Dead End
By WALLACE MACFARLANE
Illustrated by DAVID STONE
Sparing people's feelings is deadly. It leads to—no feelings, no people!
Scientist William Manning Norcross drank his soup meticulously and scooped up the vegetables at the bottom of the cup, while his attention was focused on the television screen. He watched girls swimming in formation as he gnawed the bone of his steak. He stolidly ate the baked potato with his fingers when the girls turned around, displaying Weejees Are Best signs pasted to their shapely backs. The final flourish was more formation swimming, where they formed a wheel under water, swimming past the camera to display in individual letters stuck to their bare midriffs: Wonderful Weejees!

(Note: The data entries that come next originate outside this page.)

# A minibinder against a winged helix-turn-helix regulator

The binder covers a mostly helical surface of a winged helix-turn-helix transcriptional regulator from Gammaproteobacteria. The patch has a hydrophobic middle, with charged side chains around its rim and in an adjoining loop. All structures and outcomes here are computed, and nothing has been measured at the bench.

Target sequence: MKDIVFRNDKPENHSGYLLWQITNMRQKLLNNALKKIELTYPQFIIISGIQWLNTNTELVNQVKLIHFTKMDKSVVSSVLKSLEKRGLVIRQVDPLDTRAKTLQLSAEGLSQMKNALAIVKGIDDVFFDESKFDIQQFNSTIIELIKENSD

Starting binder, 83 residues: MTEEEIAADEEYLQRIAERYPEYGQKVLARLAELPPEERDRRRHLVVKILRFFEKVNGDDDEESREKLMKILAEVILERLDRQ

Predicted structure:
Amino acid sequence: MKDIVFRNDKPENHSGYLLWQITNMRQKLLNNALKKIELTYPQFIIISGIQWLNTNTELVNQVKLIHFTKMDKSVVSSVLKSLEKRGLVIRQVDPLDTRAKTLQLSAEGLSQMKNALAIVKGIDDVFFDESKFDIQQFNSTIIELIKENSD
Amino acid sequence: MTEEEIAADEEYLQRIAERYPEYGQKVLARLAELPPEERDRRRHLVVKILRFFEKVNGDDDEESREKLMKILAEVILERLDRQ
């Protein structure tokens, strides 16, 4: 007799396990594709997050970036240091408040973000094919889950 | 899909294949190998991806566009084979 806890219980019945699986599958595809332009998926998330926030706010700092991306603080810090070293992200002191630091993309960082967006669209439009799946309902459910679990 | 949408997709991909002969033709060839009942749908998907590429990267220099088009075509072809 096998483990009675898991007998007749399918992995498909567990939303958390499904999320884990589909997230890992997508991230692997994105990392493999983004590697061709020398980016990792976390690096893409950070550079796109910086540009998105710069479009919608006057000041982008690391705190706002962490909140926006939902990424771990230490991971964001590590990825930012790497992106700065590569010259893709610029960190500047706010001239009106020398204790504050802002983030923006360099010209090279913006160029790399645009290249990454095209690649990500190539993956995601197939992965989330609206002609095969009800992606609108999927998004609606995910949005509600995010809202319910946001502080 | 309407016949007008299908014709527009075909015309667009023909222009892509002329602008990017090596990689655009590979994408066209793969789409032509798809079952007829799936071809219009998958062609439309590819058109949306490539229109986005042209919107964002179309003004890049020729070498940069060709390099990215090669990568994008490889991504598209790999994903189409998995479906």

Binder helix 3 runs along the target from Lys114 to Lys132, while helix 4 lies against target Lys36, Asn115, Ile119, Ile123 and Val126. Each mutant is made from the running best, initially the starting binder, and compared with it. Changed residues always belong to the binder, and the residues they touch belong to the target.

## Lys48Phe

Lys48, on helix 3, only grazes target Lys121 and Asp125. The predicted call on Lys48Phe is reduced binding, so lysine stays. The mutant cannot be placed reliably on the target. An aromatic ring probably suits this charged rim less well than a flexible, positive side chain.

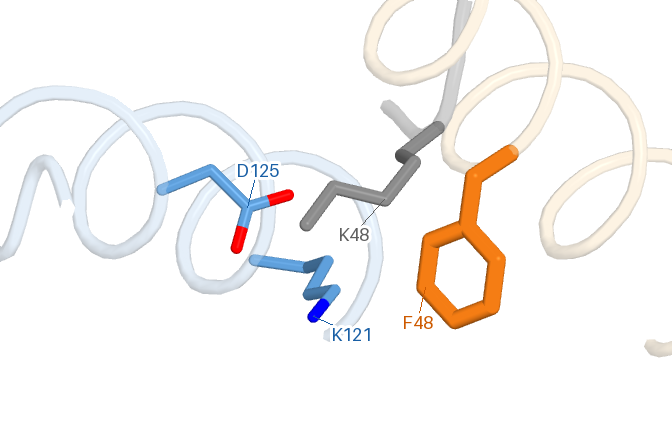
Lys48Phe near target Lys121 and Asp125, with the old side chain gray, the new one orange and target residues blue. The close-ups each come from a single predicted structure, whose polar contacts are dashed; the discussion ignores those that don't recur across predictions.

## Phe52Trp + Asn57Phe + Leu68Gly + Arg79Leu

Norcross chuckled appreciatively when a fat old man swam after them with an Is That Right? strung across his behind. Young men followed him, each carrying a one-word card that spelled: You—Bet—It's—Right—Don't—Be—Left—Buy—Weejees—! The scene ended on the surface. The grotesque old man was far in back, while the young men caught the young women, and together they kicked up a cloud of spray in the distance, which by a trick of photography mounted to the sky and the words swept around the globe in monstrous letters: BUY WEEJEES!
The dessert was apple pie, and Scientist Norcross turned the screen to the Abstractions channel. Watching the colors and patterns form in response to the music, he finished the pie and licked his fingers appreciatively. He pressed a stud to reveal the mirror wall before he activated the molecular cleanup.

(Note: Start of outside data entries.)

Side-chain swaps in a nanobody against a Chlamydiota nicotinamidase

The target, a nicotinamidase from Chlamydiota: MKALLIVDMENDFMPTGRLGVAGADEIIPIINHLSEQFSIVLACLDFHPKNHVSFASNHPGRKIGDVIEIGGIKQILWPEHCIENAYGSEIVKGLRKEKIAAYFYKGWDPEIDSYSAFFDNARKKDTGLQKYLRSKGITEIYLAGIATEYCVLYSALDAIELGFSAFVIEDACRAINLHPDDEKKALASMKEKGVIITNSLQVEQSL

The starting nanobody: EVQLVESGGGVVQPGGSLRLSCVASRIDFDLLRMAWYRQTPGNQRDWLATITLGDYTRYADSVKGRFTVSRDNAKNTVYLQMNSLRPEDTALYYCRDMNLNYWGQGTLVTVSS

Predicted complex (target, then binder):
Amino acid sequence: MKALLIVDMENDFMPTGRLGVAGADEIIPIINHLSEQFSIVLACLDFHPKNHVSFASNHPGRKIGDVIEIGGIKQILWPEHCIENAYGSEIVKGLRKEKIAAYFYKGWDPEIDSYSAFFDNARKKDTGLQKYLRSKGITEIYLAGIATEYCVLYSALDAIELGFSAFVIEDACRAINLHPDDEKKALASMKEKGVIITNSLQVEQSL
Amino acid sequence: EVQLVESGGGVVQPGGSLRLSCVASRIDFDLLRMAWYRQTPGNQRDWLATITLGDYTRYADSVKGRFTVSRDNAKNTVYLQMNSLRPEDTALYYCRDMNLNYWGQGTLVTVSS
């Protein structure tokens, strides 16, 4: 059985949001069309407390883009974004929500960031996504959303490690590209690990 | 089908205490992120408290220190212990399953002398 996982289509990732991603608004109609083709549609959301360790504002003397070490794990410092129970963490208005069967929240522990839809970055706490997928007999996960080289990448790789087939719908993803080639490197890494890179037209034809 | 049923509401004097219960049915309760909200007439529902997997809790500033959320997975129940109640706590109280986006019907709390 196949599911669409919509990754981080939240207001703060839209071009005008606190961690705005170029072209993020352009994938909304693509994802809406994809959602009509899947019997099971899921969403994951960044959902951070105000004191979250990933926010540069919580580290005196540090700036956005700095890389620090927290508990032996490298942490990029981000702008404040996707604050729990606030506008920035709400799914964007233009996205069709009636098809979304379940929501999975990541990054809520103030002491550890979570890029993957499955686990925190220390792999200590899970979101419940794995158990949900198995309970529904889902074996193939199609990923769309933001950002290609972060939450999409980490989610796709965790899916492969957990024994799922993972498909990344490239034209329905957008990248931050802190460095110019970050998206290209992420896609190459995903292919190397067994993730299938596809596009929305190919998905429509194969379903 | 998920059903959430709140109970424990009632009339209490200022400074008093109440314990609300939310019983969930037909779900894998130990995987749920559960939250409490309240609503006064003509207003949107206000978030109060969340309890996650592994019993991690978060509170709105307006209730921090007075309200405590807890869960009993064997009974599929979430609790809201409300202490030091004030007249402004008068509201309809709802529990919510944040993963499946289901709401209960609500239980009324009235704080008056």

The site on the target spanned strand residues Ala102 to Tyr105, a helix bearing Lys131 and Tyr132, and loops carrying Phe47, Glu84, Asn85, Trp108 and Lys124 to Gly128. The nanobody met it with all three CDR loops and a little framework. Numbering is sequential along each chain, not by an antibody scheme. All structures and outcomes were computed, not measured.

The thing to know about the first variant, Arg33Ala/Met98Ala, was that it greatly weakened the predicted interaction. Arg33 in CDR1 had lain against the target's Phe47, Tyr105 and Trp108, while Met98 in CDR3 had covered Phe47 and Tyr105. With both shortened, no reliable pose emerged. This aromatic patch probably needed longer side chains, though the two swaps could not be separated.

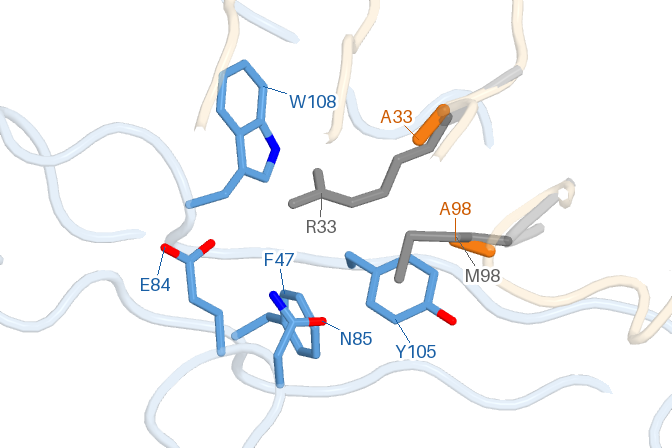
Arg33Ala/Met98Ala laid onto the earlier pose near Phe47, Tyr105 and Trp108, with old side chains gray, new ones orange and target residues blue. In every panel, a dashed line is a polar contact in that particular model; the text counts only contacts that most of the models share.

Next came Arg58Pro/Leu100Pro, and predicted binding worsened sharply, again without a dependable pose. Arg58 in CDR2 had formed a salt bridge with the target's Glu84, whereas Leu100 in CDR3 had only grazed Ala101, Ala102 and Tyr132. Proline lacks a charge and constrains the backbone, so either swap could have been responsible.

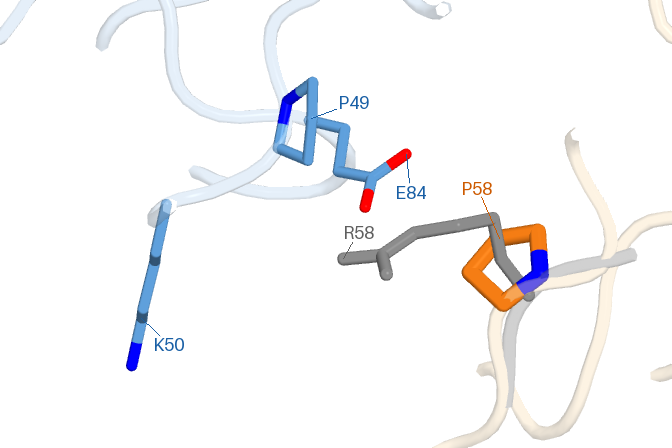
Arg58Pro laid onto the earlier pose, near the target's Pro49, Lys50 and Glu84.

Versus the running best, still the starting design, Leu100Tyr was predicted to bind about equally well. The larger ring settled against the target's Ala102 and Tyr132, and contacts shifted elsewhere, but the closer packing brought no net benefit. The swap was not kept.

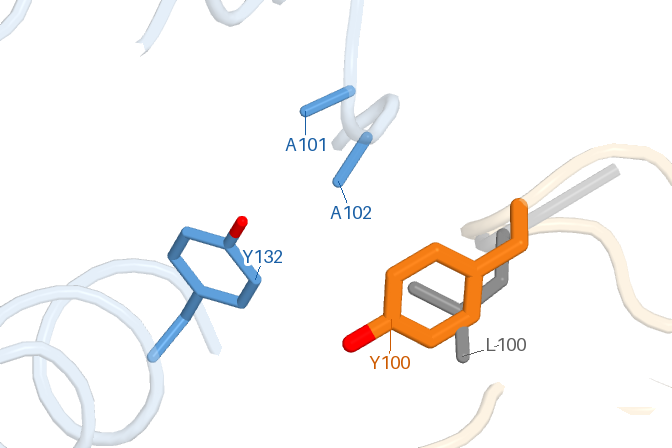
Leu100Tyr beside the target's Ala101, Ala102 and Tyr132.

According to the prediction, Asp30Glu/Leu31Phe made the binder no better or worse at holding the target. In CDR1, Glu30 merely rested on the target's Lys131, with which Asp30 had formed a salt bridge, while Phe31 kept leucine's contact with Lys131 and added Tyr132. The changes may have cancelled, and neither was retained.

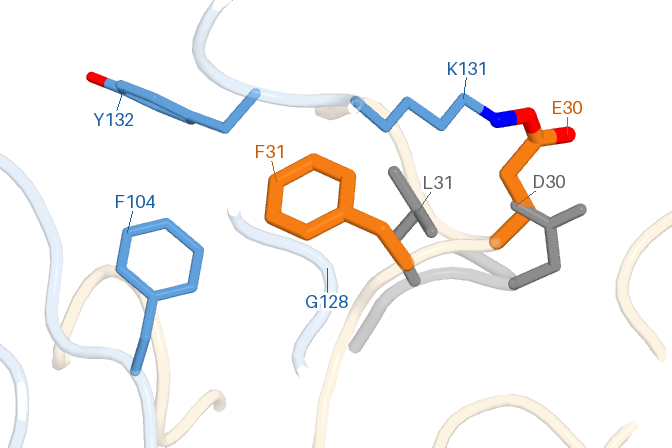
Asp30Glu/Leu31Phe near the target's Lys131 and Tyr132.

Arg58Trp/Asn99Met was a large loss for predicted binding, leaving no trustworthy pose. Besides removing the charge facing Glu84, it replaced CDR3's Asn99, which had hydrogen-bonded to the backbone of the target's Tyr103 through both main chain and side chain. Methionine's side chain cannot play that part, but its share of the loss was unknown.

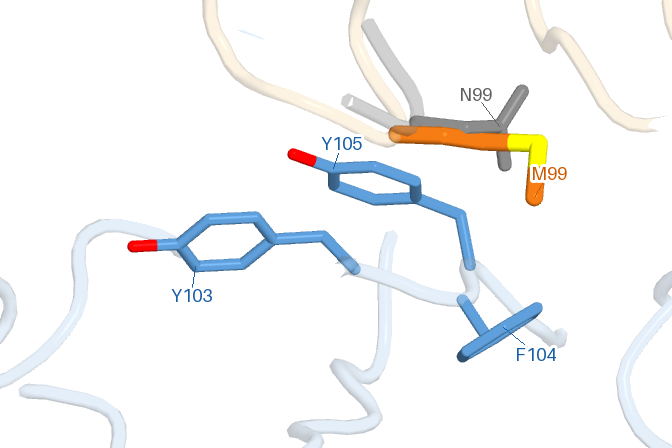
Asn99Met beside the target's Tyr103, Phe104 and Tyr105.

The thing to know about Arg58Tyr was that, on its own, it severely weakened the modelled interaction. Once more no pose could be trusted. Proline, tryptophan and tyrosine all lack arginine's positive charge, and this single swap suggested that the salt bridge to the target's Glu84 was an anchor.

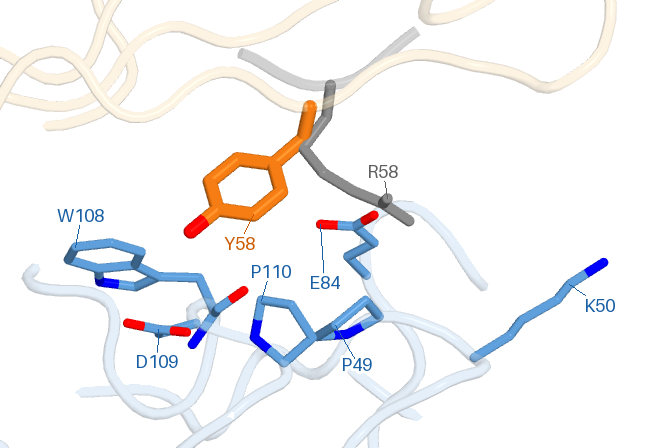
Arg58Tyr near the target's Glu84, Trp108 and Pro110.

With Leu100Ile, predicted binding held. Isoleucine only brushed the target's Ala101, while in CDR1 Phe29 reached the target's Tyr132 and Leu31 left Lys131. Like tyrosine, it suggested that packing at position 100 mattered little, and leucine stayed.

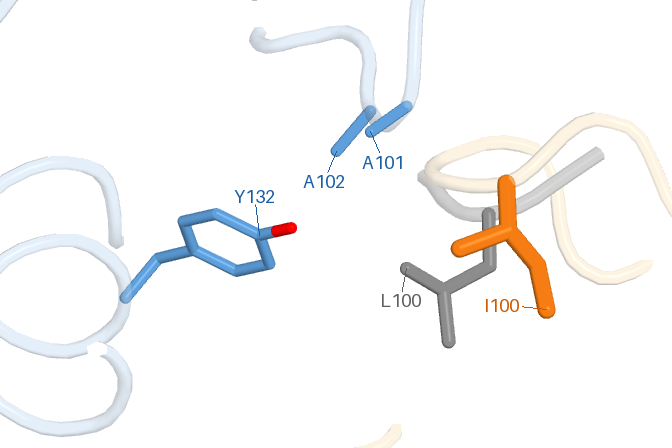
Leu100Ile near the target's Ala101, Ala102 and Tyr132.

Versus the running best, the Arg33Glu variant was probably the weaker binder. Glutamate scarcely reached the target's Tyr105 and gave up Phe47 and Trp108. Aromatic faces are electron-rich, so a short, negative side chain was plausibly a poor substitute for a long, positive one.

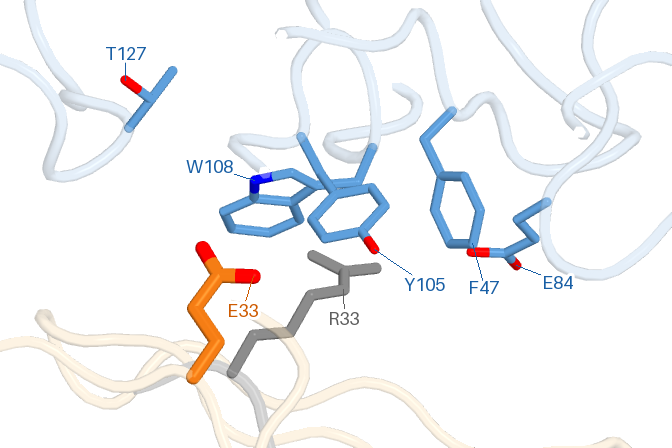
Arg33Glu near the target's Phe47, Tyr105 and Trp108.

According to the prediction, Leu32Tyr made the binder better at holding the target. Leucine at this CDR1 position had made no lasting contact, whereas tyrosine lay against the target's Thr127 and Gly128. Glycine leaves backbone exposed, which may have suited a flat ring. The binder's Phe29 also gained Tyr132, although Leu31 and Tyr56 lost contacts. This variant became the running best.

Not many people would do that. It was not contrary to morals, exactly, but it was like scratching in public, and it took a scientific mind to study the human form unshaken, immediately after ingestion. There was pie on his tunic and gravy in his hair and a smear of grease from cheek to ear. With no sign of squeamishness, he smeared beet juice on his nose and studied the effect before he depressed the Clear stud.